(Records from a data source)

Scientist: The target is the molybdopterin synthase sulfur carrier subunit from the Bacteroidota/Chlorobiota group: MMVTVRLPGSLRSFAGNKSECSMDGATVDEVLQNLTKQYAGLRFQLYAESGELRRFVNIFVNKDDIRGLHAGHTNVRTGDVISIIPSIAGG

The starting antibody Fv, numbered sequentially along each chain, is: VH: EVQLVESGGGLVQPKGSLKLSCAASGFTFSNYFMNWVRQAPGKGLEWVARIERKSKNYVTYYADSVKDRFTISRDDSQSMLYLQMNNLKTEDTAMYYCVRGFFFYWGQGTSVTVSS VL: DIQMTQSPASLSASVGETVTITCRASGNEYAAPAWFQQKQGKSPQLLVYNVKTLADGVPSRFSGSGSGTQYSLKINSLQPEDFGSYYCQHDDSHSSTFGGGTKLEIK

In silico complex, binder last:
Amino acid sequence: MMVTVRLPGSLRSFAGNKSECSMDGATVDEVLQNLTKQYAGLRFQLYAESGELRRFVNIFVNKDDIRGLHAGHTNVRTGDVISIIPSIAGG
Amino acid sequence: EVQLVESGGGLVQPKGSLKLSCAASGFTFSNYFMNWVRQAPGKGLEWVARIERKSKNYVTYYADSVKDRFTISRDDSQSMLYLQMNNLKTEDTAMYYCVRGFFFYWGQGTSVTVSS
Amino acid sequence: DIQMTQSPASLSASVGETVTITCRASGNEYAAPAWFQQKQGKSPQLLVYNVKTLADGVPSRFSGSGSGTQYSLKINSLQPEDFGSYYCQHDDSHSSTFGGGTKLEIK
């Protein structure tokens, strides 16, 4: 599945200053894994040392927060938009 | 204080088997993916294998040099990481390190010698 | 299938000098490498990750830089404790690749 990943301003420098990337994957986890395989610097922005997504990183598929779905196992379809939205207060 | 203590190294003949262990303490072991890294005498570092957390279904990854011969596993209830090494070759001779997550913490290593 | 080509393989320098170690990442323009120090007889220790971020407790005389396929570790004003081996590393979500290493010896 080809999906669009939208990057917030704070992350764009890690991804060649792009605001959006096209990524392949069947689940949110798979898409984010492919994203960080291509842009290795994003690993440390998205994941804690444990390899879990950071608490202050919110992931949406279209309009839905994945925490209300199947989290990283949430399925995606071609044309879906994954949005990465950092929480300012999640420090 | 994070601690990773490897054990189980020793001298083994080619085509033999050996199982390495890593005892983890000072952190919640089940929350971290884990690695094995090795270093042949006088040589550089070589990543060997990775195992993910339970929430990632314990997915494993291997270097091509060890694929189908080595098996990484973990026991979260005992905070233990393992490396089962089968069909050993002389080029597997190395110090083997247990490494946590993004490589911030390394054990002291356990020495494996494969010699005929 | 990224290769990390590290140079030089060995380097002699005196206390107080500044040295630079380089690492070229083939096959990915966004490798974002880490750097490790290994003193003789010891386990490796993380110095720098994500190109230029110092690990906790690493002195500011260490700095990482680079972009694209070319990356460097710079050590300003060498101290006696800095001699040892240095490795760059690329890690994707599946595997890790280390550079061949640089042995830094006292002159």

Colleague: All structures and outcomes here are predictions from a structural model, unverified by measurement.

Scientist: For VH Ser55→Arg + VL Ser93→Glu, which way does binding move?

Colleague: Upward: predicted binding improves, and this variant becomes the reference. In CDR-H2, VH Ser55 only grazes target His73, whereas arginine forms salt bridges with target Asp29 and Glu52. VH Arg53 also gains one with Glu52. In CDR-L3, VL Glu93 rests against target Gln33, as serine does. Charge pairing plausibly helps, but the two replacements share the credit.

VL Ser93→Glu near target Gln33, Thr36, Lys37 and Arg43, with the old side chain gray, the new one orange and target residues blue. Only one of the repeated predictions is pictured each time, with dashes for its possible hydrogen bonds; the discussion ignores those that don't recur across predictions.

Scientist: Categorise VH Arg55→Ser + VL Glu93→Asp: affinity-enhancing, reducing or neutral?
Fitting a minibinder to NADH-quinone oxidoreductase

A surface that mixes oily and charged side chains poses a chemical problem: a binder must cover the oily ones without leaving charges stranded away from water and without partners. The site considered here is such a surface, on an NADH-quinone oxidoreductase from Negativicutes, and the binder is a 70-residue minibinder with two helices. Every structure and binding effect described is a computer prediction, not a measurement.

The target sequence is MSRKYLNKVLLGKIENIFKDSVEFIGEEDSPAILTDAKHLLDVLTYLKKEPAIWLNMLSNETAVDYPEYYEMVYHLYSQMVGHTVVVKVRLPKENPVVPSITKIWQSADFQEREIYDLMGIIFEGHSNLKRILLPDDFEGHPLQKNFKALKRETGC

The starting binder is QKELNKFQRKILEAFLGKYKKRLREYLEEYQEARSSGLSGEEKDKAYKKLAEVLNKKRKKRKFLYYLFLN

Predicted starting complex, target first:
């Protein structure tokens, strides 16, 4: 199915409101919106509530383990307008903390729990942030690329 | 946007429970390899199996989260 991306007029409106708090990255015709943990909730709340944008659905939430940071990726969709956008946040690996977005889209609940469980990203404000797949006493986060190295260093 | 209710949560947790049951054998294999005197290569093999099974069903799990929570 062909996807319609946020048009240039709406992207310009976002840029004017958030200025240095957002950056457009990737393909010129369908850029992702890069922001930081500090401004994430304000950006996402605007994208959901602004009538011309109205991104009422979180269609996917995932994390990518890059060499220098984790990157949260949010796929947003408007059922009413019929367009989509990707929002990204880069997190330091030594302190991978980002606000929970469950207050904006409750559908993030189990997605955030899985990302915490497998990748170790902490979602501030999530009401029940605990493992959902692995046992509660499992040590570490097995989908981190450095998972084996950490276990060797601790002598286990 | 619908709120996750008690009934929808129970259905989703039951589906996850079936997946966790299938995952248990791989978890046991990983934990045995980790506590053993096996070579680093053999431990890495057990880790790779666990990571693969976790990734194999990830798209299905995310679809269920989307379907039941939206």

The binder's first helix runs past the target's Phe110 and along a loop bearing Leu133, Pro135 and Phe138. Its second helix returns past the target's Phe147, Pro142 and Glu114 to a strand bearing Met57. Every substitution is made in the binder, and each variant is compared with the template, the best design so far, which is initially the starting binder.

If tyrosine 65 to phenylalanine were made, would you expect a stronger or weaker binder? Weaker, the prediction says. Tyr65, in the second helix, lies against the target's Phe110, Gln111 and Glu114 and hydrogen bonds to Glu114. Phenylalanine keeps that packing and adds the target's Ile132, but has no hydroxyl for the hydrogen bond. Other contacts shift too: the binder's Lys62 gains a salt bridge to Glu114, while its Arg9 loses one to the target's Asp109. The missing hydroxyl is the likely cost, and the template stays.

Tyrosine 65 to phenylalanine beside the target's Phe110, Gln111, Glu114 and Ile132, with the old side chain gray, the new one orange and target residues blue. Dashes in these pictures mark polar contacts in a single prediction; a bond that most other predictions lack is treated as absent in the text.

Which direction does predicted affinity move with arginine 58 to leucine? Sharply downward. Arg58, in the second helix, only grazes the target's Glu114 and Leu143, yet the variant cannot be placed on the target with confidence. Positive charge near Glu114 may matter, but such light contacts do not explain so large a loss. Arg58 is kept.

Problem.
Reproduce the data. Match each line exactly.

Solution to this problem.
Scientist: The target is the molybdopterin synthase sulfur carrier subunit from the Bacteroidota/Chlorobiota group: MMVTVRLPGSLRSFAGNKSECSMDGATVDEVLQNLTKQYAGLRFQLYAESGELRRFVNIFVNKDDIRGLHAGHTNVRTGDVISIIPSIAGG

The starting antibody Fv, numbered sequentially along each chain, is: VH: EVQLVESGGGLVQPKGSLKLSCAASGFTFSNYFMNWVRQAPGKGLEWVARIERKSKNYVTYYADSVKDRFTISRDDSQSMLYLQMNNLKTEDTAMYYCVRGFFFYWGQGTSVTVSS VL: DIQMTQSPASLSASVGETVTITCRASGNEYAAPAWFQQKQGKSPQLLVYNVKTLADGVPSRFSGSGSGTQYSLKINSLQPEDFGSYYCQHDDSHSSTFGGGTKLEIK

In silico complex, binder last:
Amino acid sequence: MMVTVRLPGSLRSFAGNKSECSMDGATVDEVLQNLTKQYAGLRFQLYAESGELRRFVNIFVNKDDIRGLHAGHTNVRTGDVISIIPSIAGG
Amino acid sequence: EVQLVESGGGLVQPKGSLKLSCAASGFTFSNYFMNWVRQAPGKGLEWVARIERKSKNYVTYYADSVKDRFTISRDDSQSMLYLQMNNLKTEDTAMYYCVRGFFFYWGQGTSVTVSS
Amino acid sequence: DIQMTQSPASLSASVGETVTITCRASGNEYAAPAWFQQKQGKSPQLLVYNVKTLADGVPSRFSGSGSGTQYSLKINSLQPEDFGSYYCQHDDSHSSTFGGGTKLEIK
């Protein structure tokens, strides 16, 4: 599945200053894994040392927060938009 | 204080088997993916294998040099990481390190010698 | 299938000098490498990750830089404790690749 990943301003420098990337994957986890395989610097922005997504990183598929779905196992379809939205207060 | 203590190294003949262990303490072991890294005498570092957390279904990854011969596993209830090494070759001779997550913490290593 | 080509393989320098170690990442323009120090007889220790971020407790005389396929570790004003081996590393979500290493010896 080809999906669009939208990057917030704070992350764009890690991804060649792009605001959006096209990524392949069947689940949110798979898409984010492919994203960080291509842009290795994003690993440390998205994941804690444990390899879990950071608490202050919110992931949406279209309009839905994945925490209300199947989290990283949430399925995606071609044309879906994954949005990465950092929480300012999640420090 | 994070601690990773490897054990189980020793001298083994080619085509033999050996199982390495890593005892983890000072952190919640089940929350971290884990690695094995090795270093042949006088040589550089070589990543060997990775195992993910339970929430990632314990997915494993291997270097091509060890694929189908080595098996990484973990026991979260005992905070233990393992490396089962089968069909050993002389080029597997190395110090083997247990490494946590993004490589911030390394054990002291356990020495494996494969010699005929 | 990224290769990390590290140079030089060995380097002699005196206390107080500044040295630079380089690492070229083939096959990915966004490798974002880490750097490790290994003193003789010891386990490796993380110095720098994500190109230029110092690990906790690493002195500011260490700095990482680079972009694209070319990356460097710079050590300003060498101290006696800095001699040892240095490795760059690329890690994707599946595997890790280390550079061949640089042995830094006292002159």

Colleague: All structures and outcomes here are predictions from a structural model, unverified by measurement.

Scientist: For VH Ser55→Arg + VL Ser93→Glu, which way does binding move?

Colleague: Upward: predicted binding improves, and this variant becomes the reference. In CDR-H2, VH Ser55 only grazes target His73, whereas arginine forms salt bridges with target Asp29 and Glu52. VH Arg53 also gains one with Glu52. In CDR-L3, VL Glu93 rests against target Gln33, as serine does. Charge pairing plausibly helps, but the two replacements share the credit.

VL Ser93→Glu near target Gln33, Thr36, Lys37 and Arg43, with the old side chain gray, the new one orange and target residues blue. Only one of the repeated predictions is pictured each time, with dashes for its possible hydrogen bonds; the discussion ignores those that don't recur across predictions.

Scientist: Categorise VH Arg55→Ser + VL Glu93→Asp: affinity-enhancing, reducing or neutral?
Fitting a minibinder to NADH-quinone oxidoreductase

A surface that mixes oily and charged side chains poses a chemical problem: a binder must cover the oily ones without leaving charges stranded away from water and without partners. The site considered here is such a surface, on an NADH-quinone oxidoreductase from Negativicutes, and the binder is a 70-residue minibinder with two helices. Every structure and binding effect described is a computer prediction, not a measurement.

The target sequence is MSRKYLNKVLLGKIENIFKDSVEFIGEEDSPAILTDAKHLLDVLTYLKKEPAIWLNMLSNETAVDYPEYYEMVYHLYSQMVGHTVVVKVRLPKENPVVPSITKIWQSADFQEREIYDLMGIIFEGHSNLKRILLPDDFEGHPLQKNFKALKRETGC

The starting binder is QKELNKFQRKILEAFLGKYKKRLREYLEEYQEARSSGLSGEEKDKAYKKLAEVLNKKRKKRKFLYYLFLN

Predicted starting complex, target first:
């Protein structure tokens, strides 16, 4: 199915409101919106509530383990307008903390729990942030690329 | 946007429970390899199996989260 991306007029409106708090990255015709943990909730709340944008659905939430940071990726969709956008946040690996977005889209609940469980990203404000797949006493986060190295260093 | 209710949560947790049951054998294999005197290569093999099974069903799990929570 062909996807319609946020048009240039709406992207310009976002840029004017958030200025240095957002950056457009990737393909010129369908850029992702890069922001930081500090401004994430304000950006996402605007994208959901602004009538011309109205991104009422979180269609996917995932994390990518890059060499220098984790990157949260949010796929947003408007059922009413019929367009989509990707929002990204880069997190330091030594302190991978980002606000929970469950207050904006409750559908993030189990997605955030899985990302915490497998990748170790902490979602501030999530009401029940605990493992959902692995046992509660499992040590570490097995989908981190450095998972084996950490276990060797601790002598286990 | 619908709120996750008690009934929808129970259905989703039951589906996850079936997946966790299938995952248990791989978890046991990983934990045995980790506590053993096996070579680093053999431990890495057990880790790779666990990571693969976790990734194999990830798209299905995310679809269920989307379907039941939206």

The binder's first helix runs past the target's Phe110 and along a loop bearing Leu133, Pro135 and Phe138. Its second helix returns past the target's Phe147, Pro142 and Glu114 to a strand bearing Met57. Every substitution is made in the binder, and each variant is compared with the template, the best design so far, which is initially the starting binder.

If tyrosine 65 to phenylalanine were made, would you expect a stronger or weaker binder? Weaker, the prediction says. Tyr65, in the second helix, lies against the target's Phe110, Gln111 and Glu114 and hydrogen bonds to Glu114. Phenylalanine keeps that packing and adds the target's Ile132, but has no hydroxyl for the hydrogen bond. Other contacts shift too: the binder's Lys62 gains a salt bridge to Glu114, while its Arg9 loses one to the target's Asp109. The missing hydroxyl is the likely cost, and the template stays.

Tyrosine 65 to phenylalanine beside the target's Phe110, Gln111, Glu114 and Ile132, with the old side chain gray, the new one orange and target residues blue. Dashes in these pictures mark polar contacts in a single prediction; a bond that most other predictions lack is treated as absent in the text.

Which direction does predicted affinity move with arginine 58 to leucine? Sharply downward. Arg58, in the second helix, only grazes the target's Glu114 and Leu143, yet the variant cannot be placed on the target with confidence. Positive charge near Glu114 may matter, but such light contacts do not explain so large a loss. Arg58 is kept.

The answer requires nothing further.